Une des publicités de la marque Perrier montre furtivement, et j’oserai dire génialement, où s’enracine cette passion de la France d’avant pour le Tour de France. Perrier, c’est de la flotte dans laquelle on met du gaz carbonique avant de vendre la bouteille hors de prix. La communication en a fait un produit singulier et à part, qui le distingue de toutes les autres boissons gazeuses. Les spots publicitaires, surtout ceux projetés au cinéma, tout d’audace et d’arrogance, ont façonné cette image. Ce spot-ci est proprement génial, qui pour nous donner soif parle du triptyque de la France quand la plaine est fumante et tremble sous juillet : les vacances, le 14 juillet avec son défilé, et le Tour. Il faut déguster le chef-d’œuvre d’une bande-son millimétrée accompagnée de détails qui réveillent les émotions dont Proust nous a expliqué le fonctionnement.

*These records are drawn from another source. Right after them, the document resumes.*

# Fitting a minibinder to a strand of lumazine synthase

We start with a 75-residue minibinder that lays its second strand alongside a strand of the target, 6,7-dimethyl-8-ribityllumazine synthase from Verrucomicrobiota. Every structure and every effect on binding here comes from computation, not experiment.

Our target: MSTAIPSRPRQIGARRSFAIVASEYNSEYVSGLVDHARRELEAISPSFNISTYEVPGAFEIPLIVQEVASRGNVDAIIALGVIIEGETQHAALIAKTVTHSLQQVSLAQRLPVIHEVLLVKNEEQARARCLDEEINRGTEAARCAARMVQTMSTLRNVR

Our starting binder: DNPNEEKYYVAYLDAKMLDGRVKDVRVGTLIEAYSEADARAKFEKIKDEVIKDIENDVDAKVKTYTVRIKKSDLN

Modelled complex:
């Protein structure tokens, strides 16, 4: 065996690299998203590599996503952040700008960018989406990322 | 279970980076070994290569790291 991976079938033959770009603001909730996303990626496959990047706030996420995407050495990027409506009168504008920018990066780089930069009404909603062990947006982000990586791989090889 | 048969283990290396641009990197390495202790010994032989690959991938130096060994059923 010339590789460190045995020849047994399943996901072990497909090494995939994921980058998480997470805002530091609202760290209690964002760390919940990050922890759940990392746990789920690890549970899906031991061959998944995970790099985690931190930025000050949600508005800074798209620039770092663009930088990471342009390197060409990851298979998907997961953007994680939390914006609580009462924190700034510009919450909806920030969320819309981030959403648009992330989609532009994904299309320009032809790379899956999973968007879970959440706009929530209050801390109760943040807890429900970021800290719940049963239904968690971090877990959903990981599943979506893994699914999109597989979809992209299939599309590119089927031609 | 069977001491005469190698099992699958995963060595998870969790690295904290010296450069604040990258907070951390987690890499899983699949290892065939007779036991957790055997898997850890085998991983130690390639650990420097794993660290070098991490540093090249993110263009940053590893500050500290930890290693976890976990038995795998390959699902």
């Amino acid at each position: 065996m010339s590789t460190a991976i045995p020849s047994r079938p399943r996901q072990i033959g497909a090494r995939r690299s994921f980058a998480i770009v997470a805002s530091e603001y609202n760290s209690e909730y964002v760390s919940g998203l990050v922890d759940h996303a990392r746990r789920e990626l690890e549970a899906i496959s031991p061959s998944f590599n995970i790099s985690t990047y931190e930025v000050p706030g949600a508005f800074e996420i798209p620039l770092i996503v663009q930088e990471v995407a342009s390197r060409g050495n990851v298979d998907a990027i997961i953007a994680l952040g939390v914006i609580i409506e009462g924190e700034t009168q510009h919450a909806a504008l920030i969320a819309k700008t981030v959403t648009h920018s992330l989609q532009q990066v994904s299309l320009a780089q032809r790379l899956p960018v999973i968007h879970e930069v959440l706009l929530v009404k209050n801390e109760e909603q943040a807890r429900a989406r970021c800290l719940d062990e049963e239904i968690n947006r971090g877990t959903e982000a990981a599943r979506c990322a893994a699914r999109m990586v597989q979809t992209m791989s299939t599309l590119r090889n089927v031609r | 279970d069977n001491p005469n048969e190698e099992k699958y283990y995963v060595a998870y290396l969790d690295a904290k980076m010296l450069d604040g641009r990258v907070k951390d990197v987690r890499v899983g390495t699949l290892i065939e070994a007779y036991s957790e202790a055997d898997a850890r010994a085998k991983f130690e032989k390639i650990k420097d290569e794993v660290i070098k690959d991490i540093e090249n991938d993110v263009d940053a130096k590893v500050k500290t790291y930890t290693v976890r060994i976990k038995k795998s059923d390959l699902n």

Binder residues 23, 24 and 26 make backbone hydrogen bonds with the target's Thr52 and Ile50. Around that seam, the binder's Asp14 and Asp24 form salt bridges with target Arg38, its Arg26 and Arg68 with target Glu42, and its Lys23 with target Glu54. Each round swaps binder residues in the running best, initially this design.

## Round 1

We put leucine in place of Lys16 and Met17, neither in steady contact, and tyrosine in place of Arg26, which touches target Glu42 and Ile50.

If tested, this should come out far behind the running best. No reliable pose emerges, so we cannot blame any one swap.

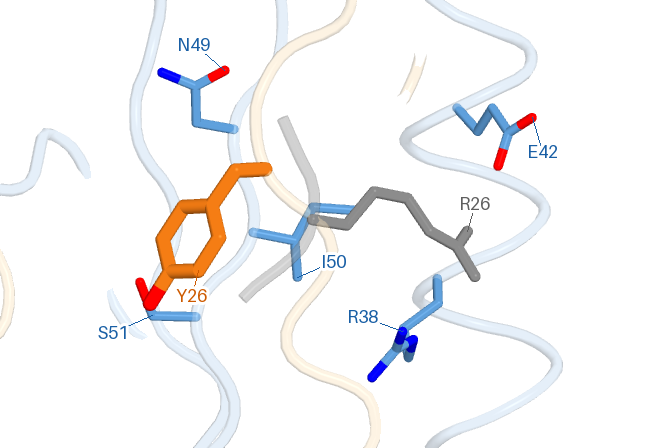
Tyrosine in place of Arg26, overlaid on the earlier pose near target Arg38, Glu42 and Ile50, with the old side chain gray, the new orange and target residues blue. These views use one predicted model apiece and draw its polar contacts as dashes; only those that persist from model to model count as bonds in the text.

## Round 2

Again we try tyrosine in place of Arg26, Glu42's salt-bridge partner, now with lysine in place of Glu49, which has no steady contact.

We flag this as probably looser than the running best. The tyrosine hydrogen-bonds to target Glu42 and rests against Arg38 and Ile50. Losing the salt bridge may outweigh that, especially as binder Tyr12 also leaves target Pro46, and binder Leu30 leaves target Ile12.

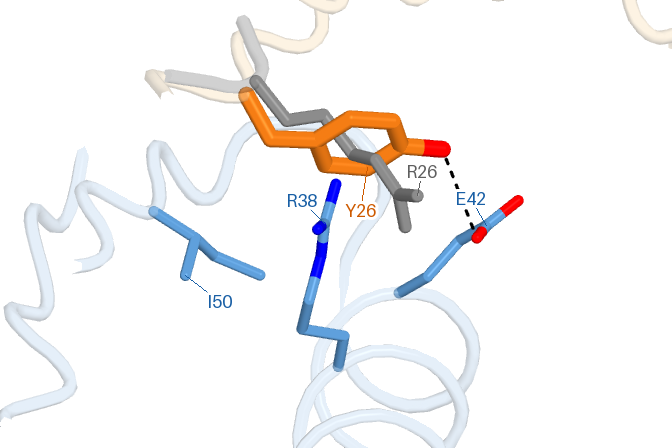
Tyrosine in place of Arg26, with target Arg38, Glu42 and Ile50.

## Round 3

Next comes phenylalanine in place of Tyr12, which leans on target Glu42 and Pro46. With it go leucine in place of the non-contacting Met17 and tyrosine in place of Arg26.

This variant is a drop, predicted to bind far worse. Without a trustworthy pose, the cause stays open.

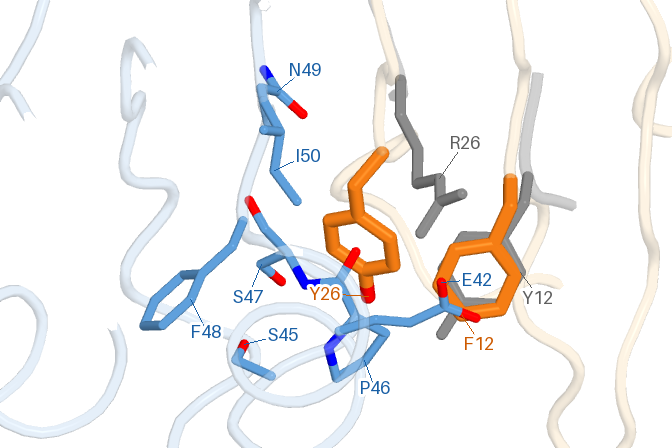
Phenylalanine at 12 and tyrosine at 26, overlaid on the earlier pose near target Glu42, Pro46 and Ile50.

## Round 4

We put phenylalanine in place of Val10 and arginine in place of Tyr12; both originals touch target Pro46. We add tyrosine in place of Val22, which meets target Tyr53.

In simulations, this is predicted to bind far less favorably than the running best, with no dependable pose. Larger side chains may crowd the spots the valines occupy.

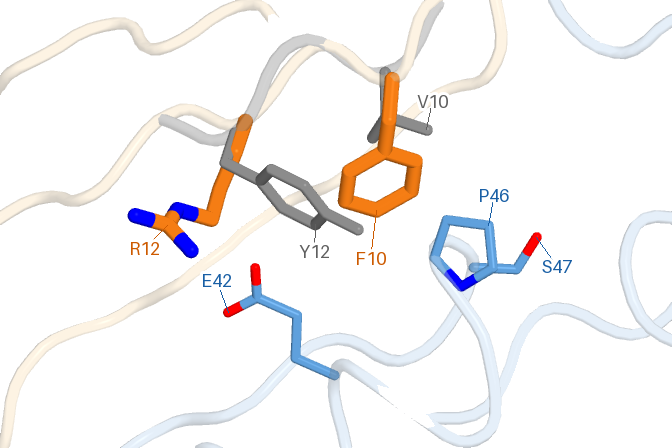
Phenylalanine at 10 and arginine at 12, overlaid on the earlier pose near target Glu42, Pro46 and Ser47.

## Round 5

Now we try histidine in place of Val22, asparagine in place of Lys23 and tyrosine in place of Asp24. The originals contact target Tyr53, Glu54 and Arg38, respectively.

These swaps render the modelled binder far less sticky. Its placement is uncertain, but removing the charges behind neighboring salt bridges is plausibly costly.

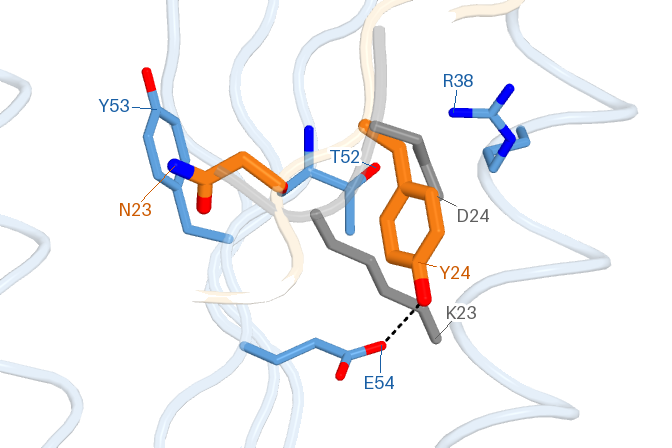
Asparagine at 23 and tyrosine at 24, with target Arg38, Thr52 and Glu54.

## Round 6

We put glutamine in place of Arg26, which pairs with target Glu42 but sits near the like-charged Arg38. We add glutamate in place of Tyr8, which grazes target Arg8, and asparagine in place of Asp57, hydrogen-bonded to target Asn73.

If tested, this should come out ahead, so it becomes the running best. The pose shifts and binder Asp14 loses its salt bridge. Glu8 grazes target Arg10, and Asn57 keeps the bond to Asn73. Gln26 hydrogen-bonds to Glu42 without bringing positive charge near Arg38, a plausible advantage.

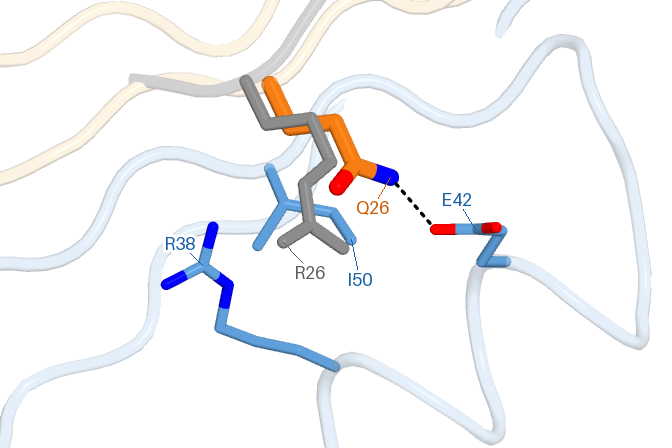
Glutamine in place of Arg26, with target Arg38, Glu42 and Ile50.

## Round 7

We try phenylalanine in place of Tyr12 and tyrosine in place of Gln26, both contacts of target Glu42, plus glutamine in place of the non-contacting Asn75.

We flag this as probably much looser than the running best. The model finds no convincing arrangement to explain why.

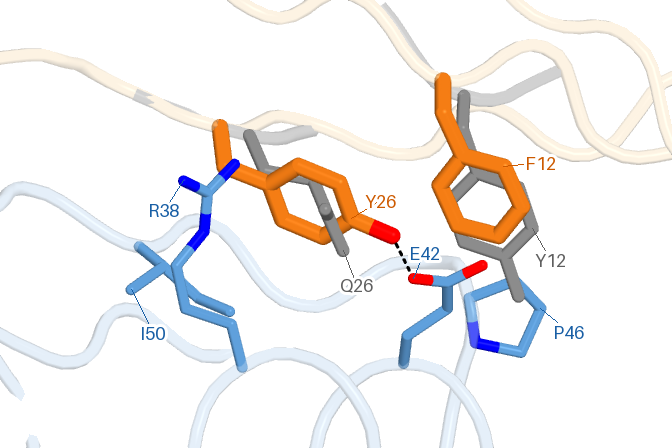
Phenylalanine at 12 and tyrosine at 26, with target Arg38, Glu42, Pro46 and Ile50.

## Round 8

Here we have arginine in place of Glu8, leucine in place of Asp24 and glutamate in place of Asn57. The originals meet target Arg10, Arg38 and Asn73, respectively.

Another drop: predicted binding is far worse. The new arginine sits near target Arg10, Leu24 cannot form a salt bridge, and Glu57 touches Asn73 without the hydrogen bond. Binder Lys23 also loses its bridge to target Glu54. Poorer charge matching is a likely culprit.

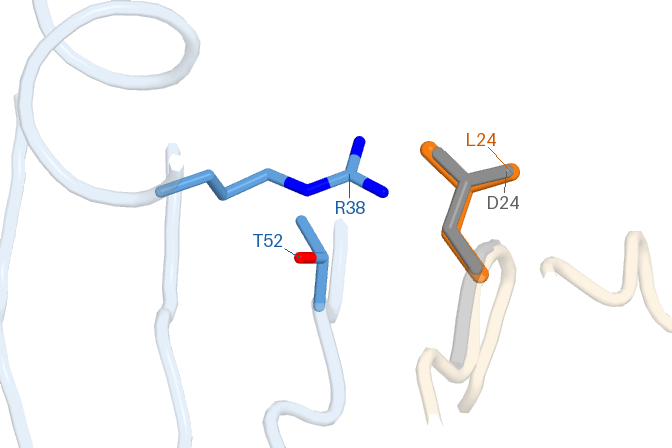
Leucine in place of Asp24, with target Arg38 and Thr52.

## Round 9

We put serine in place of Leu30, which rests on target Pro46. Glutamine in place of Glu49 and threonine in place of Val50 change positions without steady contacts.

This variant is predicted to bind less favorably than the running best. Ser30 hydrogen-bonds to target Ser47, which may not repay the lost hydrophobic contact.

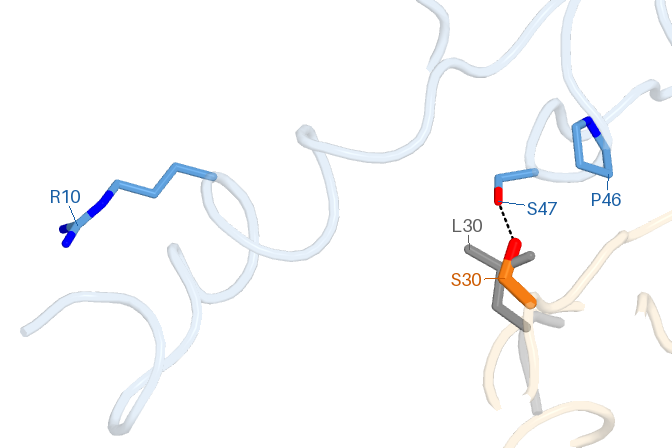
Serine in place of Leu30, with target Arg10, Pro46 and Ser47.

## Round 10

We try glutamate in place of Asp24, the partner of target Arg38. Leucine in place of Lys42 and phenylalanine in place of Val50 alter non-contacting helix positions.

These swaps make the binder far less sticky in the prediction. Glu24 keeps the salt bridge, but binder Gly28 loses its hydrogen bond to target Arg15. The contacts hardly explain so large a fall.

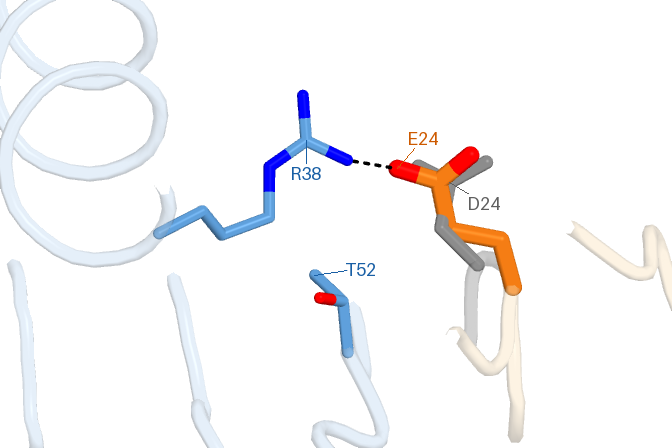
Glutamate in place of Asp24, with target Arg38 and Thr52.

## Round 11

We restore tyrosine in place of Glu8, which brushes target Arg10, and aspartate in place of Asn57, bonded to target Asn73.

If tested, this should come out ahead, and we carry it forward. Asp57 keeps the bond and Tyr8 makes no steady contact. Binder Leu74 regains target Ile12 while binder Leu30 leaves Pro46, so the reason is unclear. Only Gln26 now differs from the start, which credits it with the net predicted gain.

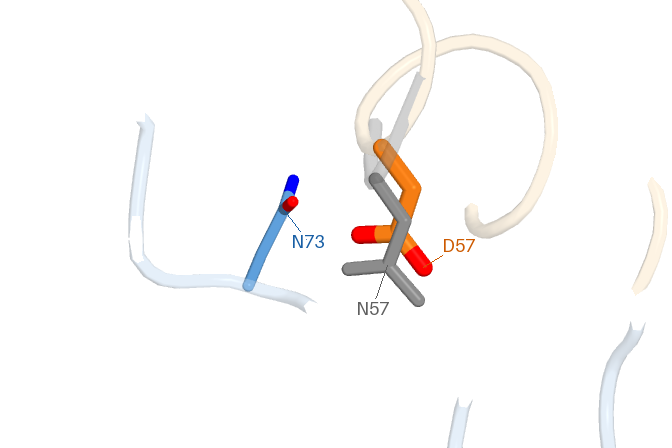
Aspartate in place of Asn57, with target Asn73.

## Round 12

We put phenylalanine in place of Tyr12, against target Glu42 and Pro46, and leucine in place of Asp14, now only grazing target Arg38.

Le Tour dont ceux qui sont nés après 1995 seront pour toujours privés. Organisé pour la première fois en 1903, il s’est arrêté en 1998 avec la victoire de Pantani. Depuis, ce que l’on appelle Tour de France n’est plus qu’une marchandise sans aucun intérêt sportif, incapable de forger des héros, et dont tout le monde oublie instantanément le palmarès. Parce que chacun sent bien qu’il n’y a plus qu’un gros mensonge, et que tous ceux qui en vivent, souvent grassement, font semblant. Car comme le dit Philippe Bordas , le « baron noir », qui a écrit la poignante oraison funèbre du vélo du monde d’avant : « Le cyclisme n’a duré qu’un siècle. Ce qui s’appelle encore cyclisme et se donne en spectacle n’est que farce, artefact à la mesure d’un monde faussé par la pollution, la génétique et le bio-pouvoir. »
« Le cyclisme est une province naturelle de la littérature »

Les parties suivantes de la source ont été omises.